(Provided material Opens)
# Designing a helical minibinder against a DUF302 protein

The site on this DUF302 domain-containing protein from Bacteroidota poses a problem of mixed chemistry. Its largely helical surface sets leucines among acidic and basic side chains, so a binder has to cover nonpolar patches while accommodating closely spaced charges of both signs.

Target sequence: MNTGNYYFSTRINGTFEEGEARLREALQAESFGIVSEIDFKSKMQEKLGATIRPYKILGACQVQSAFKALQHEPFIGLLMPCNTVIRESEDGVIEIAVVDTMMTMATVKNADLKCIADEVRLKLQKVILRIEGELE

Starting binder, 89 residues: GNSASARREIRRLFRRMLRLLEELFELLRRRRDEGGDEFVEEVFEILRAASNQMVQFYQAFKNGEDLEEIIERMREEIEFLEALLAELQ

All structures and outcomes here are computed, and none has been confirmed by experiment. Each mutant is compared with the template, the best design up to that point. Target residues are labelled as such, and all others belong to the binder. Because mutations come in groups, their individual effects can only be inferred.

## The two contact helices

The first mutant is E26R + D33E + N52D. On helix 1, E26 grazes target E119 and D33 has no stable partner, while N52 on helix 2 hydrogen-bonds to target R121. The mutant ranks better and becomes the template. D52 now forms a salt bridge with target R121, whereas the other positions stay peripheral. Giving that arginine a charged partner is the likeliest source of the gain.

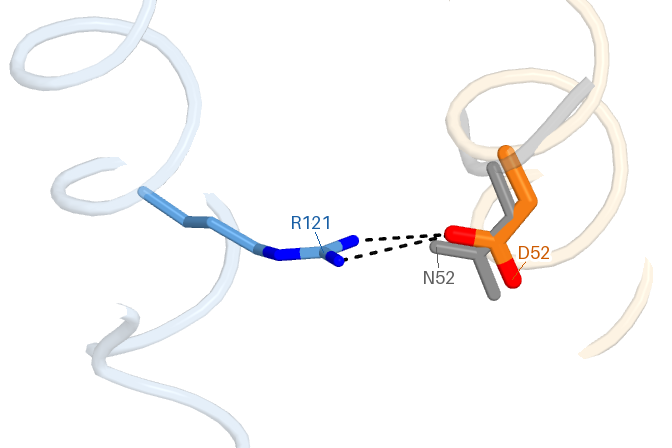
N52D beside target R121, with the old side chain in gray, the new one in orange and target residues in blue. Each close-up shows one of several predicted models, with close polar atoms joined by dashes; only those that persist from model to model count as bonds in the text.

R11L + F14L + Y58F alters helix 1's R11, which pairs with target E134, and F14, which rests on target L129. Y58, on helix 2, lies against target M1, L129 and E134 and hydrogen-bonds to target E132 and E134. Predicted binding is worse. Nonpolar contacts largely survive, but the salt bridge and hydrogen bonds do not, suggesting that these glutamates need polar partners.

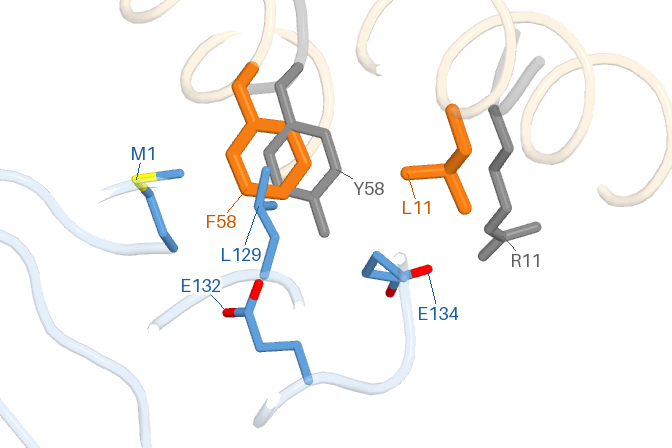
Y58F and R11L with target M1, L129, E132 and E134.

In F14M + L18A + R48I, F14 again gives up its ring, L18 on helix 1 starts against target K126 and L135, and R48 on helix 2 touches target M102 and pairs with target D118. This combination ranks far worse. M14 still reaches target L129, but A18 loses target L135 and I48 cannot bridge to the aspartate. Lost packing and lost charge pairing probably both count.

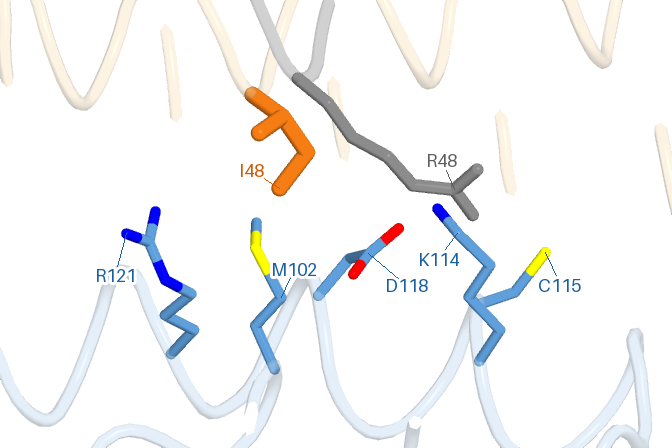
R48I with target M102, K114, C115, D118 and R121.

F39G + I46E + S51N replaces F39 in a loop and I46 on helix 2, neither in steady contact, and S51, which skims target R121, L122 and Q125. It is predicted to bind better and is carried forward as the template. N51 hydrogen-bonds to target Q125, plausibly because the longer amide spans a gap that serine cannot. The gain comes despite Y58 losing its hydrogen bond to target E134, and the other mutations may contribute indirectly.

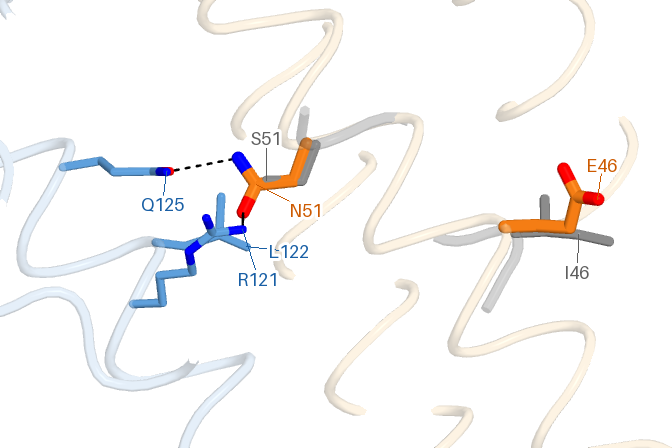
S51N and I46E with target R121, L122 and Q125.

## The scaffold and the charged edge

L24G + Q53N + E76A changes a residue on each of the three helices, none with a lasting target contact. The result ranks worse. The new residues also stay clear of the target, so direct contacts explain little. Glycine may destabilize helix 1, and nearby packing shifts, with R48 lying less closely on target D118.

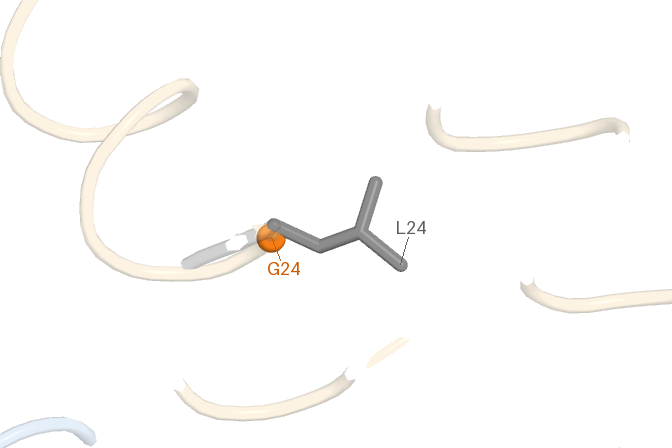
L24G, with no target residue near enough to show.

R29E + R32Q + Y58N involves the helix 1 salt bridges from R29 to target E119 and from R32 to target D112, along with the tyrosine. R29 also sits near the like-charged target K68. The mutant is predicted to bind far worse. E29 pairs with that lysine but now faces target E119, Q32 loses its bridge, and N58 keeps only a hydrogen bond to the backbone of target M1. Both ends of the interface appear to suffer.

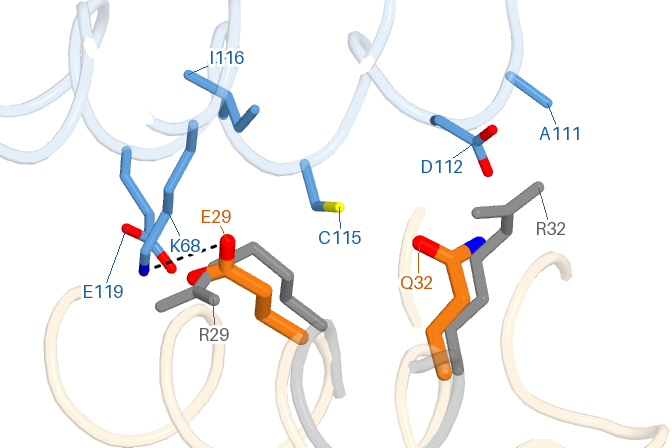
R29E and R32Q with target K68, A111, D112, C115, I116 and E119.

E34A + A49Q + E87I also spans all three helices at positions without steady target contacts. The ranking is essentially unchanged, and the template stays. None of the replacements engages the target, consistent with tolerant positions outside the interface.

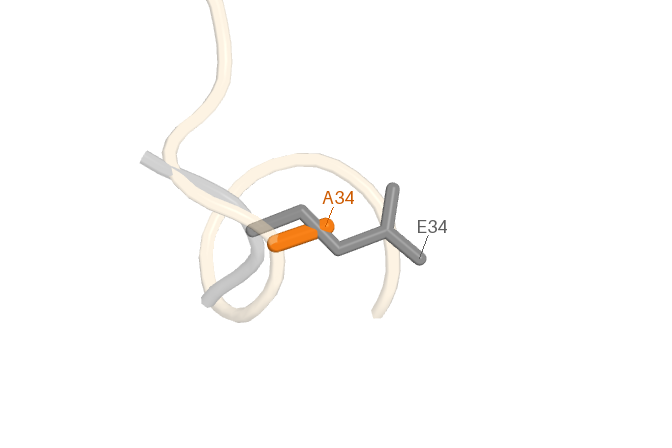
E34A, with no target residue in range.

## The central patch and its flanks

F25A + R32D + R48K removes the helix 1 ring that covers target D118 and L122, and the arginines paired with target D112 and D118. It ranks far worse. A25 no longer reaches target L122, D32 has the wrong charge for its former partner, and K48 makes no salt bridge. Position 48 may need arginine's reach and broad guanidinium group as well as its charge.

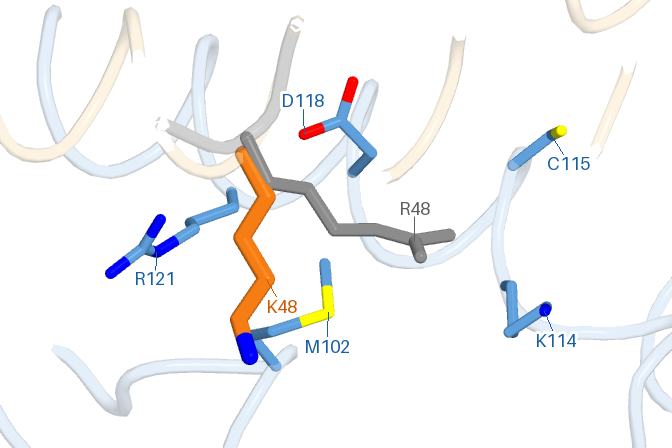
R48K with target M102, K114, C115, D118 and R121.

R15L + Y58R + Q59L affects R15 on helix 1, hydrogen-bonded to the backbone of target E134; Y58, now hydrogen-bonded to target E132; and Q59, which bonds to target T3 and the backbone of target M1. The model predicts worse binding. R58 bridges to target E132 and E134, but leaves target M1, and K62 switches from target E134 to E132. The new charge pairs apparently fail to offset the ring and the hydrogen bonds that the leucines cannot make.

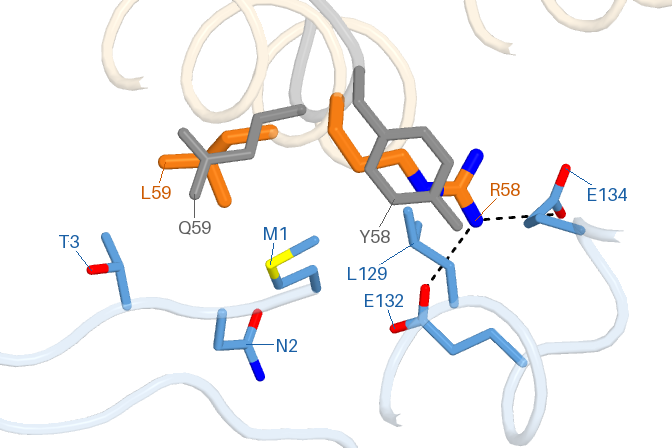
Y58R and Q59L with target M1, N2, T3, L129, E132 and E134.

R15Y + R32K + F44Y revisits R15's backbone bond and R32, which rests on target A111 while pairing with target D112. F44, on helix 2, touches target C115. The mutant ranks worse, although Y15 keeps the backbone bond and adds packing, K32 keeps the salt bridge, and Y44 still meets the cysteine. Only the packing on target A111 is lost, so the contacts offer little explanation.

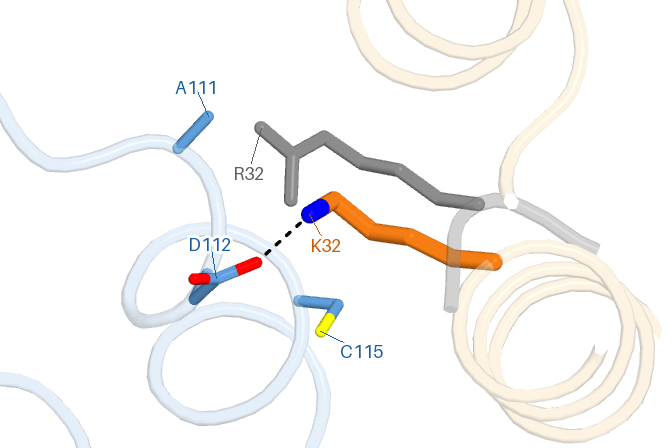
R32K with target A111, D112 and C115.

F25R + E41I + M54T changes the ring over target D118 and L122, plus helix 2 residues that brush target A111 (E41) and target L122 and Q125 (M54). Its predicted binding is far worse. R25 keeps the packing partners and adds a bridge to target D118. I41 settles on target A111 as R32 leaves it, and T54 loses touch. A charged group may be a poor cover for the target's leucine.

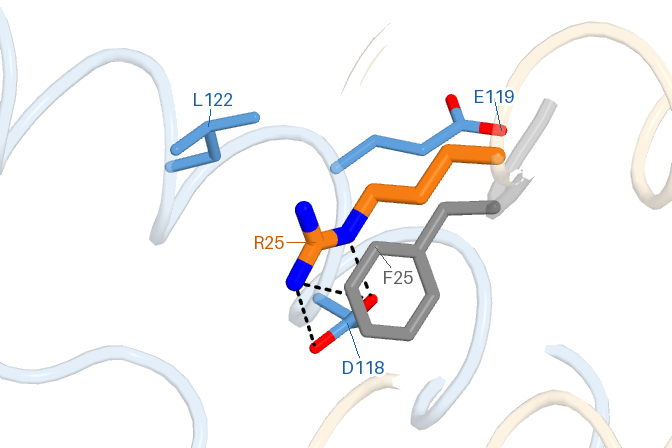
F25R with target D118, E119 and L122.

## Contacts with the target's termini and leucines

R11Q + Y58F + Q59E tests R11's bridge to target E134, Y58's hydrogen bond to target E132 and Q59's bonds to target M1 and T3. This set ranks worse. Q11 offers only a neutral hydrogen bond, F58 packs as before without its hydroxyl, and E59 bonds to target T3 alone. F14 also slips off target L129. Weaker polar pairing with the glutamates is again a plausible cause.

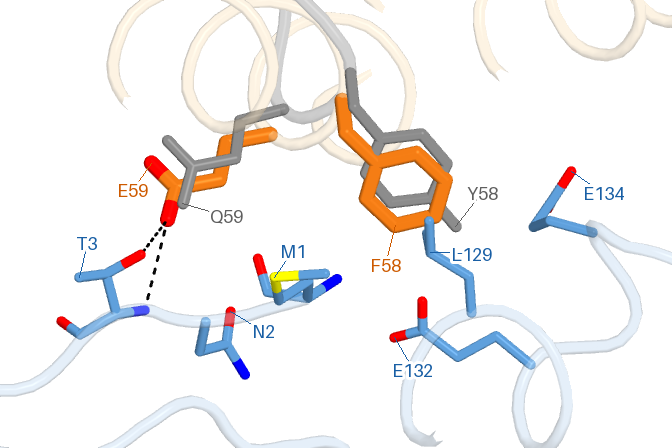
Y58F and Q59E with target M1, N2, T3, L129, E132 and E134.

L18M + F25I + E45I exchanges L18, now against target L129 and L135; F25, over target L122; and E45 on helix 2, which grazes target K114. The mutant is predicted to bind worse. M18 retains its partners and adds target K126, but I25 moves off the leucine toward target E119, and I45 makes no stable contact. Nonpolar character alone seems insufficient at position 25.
(Provided material Closes)
• _Problem statement_
Copy the lines above exactly, from the very first through the one containing "Starting binder, 89", and include no other line.

• _Response box_
# Designing a helical minibinder against a DUF302 protein

The site on this DUF302 domain-containing protein from Bacteroidota poses a problem of mixed chemistry. Its largely helical surface sets leucines among acidic and basic side chains, so a binder has to cover nonpolar patches while accommodating closely spaced charges of both signs.

Target sequence: MNTGNYYFSTRINGTFEEGEARLREALQAESFGIVSEIDFKSKMQEKLGATIRPYKILGACQVQSAFKALQHEPFIGLLMPCNTVIRESEDGVIEIAVVDTMMTMATVKNADLKCIADEVRLKLQKVILRIEGELE

Starting binder, 89 residues: GNSASARREIRRLFRRMLRLLEELFELLRRRRDEGGDEFVEEVFEILRAASNQMVQFYQAFKNGEDLEEIIERMREEIEFLEALLAELQ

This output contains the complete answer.